The emphasis here is not just on performance, but on the relationship between performance and cost, because the viability of the token economy depends on both. Producing more tokens is only valuable if they can be produced efficiently, and Huang’s argument is that this efficiency is achieved through the co-design of hardware, software, and algorithms as a single system.
“In one generation, nobody would have expected 35 times higher,” Huang says. “Moore’s Law would have given us one and a half times more performance. Nobody would have expected 35 times higher, and in fact it is closer to 50 times. Our cost per token is the lowest in the world, and if you have the wrong architecture, even if it is free, it is not cheap enough.”
The statement is striking because it collapses the distinction between cost and architecture, suggesting that efficiency is not a by-product of design but its primary objective. The system is not built to run workloads, it is built to produce tokens as efficiently as possible, and every component is optimised towards that goal.
That optimisation extends beyond individual systems to the broader structure of computing itself, as Huang describes a shift from general-purpose infrastructure to specialised environments designed around production. “We have now set the computing platform, but to activate those computing platforms we need domain-specific libraries that solve very important problems in each one of the verticals that we address,” Huang adds. “We are an algorithm company. That is what makes it possible to go into every single one of these industries, imagine the future, and turn it into something that can be executed at scale.”
This is where the industrial analogy becomes unavoidable, because the system is no longer generic, it is specialised, optimised, and integrated, designed to produce specific outputs at scale.
The moment AI becomes an industry
The final shift in Huang’s narrative is the move from technology to industry, where AI is no longer a layer within existing systems but the foundation of a new economic structure. The scale of that shift is captured in his assessment of demand, which he frames not as growth but as an explosion.
“The amount of computation in the last two years has increased by roughly 10,000 times,” he says. “The amount of usage has gone up by 100 times. When I combine these two, I believe that computing demand has increased by one million times in the last two years. It is the feeling that every startup has, every AI lab has, that if they could just get more capacity, they could generate more tokens, their revenues would go up, more people could use it, and the AI could become smarter.”

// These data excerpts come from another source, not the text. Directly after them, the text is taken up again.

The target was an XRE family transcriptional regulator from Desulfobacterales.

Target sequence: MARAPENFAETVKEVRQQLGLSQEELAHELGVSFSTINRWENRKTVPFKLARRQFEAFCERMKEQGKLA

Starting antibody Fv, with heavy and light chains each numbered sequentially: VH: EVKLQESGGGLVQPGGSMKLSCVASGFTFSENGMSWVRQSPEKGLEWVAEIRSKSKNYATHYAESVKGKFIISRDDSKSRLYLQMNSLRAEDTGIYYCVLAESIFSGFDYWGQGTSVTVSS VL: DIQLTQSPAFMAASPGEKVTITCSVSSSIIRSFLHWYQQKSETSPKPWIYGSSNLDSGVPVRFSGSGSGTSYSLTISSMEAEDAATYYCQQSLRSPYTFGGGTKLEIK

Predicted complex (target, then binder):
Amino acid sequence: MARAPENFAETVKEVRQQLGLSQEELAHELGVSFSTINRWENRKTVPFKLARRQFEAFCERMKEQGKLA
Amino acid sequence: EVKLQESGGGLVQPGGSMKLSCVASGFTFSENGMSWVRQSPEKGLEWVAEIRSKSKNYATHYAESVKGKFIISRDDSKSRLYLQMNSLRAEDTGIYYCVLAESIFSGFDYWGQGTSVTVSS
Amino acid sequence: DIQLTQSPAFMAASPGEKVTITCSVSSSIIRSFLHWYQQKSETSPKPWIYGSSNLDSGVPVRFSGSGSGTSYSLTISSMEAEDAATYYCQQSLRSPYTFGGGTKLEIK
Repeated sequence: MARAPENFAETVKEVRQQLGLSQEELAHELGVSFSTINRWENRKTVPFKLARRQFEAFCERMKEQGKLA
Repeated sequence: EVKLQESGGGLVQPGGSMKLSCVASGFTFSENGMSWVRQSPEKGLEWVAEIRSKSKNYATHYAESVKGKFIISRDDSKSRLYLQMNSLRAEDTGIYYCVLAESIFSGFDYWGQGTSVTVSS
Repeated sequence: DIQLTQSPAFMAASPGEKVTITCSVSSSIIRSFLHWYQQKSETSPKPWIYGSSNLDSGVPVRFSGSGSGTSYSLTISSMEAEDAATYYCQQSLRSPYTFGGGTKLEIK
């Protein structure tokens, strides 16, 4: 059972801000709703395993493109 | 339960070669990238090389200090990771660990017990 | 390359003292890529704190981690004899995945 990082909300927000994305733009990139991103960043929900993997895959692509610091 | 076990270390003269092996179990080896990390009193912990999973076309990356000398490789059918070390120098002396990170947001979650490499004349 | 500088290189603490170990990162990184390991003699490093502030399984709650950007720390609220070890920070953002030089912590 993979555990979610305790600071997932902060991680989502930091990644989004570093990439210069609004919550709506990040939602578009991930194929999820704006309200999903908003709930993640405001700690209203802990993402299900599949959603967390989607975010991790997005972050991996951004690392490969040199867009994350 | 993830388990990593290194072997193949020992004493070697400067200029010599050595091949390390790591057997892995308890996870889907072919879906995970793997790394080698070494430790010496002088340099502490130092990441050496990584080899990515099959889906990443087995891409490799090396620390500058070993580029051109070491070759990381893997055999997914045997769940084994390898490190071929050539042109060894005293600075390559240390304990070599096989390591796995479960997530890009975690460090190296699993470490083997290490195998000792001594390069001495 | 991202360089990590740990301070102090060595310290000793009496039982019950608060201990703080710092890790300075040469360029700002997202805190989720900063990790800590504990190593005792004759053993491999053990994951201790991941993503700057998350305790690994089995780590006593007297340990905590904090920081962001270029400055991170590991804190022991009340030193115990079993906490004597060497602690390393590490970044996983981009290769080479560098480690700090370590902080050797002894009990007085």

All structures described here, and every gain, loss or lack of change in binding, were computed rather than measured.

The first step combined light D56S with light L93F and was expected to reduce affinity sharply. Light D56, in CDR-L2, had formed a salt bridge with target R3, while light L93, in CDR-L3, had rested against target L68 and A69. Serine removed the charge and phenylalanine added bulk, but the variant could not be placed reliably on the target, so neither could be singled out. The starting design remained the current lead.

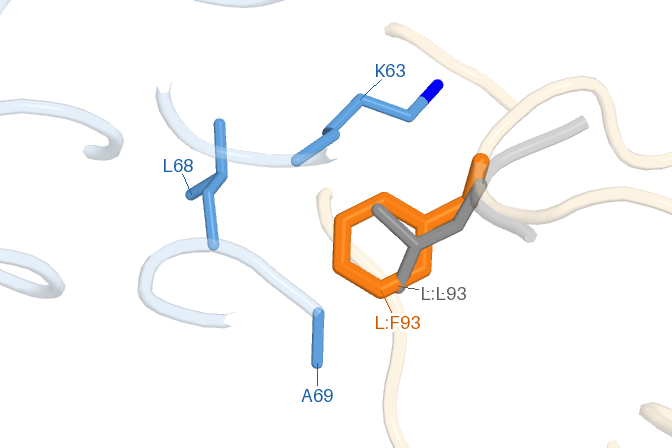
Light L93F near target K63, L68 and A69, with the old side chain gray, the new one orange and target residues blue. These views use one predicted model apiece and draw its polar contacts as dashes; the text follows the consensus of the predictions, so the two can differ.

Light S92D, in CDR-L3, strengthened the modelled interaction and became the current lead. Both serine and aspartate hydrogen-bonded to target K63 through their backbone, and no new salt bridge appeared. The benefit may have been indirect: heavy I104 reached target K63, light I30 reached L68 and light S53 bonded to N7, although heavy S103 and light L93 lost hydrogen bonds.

This is not incremental adoption, it is systemic transformation, and it explains why the shift to tokens matters. Once intelligence becomes something that can be produced, demand is no longer tied to specific applications, it becomes universal, embedded in every process, every system, every interaction.

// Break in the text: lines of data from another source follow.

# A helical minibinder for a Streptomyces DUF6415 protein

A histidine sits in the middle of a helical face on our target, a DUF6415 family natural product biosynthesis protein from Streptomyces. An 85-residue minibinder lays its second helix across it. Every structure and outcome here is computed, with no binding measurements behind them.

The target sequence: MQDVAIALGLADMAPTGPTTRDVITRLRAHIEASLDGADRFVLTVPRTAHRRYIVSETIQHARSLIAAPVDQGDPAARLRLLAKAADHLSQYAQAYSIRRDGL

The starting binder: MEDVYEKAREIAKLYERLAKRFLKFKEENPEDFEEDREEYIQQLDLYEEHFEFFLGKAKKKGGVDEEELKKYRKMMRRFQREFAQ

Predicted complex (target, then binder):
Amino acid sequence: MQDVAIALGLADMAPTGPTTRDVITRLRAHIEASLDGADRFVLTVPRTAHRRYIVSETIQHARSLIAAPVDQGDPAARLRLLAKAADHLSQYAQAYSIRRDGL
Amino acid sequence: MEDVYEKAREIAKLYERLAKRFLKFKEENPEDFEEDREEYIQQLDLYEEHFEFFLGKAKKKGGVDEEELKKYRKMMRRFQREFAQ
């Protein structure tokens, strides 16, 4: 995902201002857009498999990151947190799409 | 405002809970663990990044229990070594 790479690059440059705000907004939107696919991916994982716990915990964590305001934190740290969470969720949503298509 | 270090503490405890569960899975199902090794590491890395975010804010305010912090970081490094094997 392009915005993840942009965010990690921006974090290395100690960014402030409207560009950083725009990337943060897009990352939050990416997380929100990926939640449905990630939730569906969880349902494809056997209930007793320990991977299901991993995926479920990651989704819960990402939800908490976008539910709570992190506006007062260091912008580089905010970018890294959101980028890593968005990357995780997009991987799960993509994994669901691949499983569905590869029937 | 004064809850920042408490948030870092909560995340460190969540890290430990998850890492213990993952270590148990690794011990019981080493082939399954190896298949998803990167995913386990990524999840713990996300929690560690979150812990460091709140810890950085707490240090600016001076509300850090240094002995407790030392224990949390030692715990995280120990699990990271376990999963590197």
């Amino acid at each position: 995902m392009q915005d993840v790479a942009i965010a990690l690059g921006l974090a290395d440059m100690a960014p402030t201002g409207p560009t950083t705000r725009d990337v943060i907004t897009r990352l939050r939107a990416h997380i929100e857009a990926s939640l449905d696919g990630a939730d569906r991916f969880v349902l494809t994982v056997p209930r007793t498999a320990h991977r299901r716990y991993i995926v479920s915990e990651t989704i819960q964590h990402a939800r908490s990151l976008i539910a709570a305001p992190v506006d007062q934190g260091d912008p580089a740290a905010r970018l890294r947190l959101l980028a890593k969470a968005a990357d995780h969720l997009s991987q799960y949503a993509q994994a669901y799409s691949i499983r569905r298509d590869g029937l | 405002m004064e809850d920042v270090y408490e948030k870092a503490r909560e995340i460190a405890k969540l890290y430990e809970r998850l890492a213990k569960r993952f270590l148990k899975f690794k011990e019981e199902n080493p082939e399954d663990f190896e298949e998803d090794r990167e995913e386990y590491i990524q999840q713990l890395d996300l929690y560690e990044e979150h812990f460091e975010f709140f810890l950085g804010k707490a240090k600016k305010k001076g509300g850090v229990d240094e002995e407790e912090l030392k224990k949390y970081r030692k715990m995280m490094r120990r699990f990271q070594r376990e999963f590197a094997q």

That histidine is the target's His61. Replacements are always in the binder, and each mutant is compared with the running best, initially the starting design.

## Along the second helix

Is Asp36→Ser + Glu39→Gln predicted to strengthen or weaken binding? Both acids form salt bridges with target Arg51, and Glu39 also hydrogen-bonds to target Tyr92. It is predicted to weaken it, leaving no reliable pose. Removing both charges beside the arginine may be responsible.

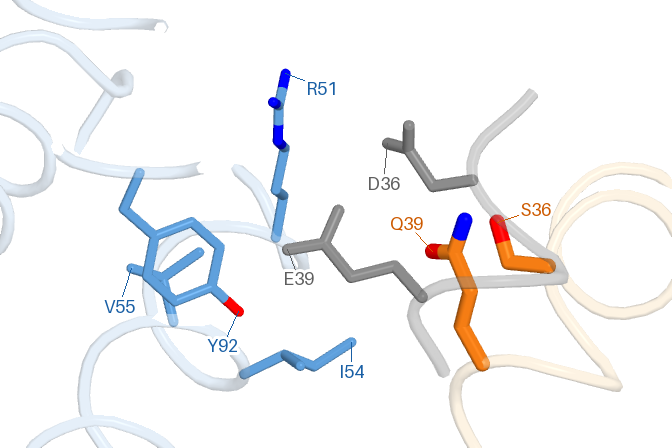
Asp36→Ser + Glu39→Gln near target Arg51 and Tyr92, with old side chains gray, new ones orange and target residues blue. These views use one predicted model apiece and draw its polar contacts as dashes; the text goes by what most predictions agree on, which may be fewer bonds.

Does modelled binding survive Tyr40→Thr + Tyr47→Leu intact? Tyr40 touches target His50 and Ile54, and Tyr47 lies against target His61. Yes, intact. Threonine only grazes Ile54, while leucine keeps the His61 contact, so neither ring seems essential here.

“There is no question; this is not a one app technology,” Huang explains. “This is now fundamental. This is absolutely a new computing platform shift.” That statement closes the loop, because it positions the token economy not as a feature of AI but as its defining characteristic. The model is no longer the centre of gravity, and the machine is no longer the product. What matters is the ability to produce intelligence, continuously, efficiently, and at scale.
The consequence is a competitive landscape defined not by who has access to AI, but by who can manufacture it most effectively. In that landscape, the token is not just a technical construct, it is the unit of value, the measure of performance, and ultimately the currency of the new computing economy.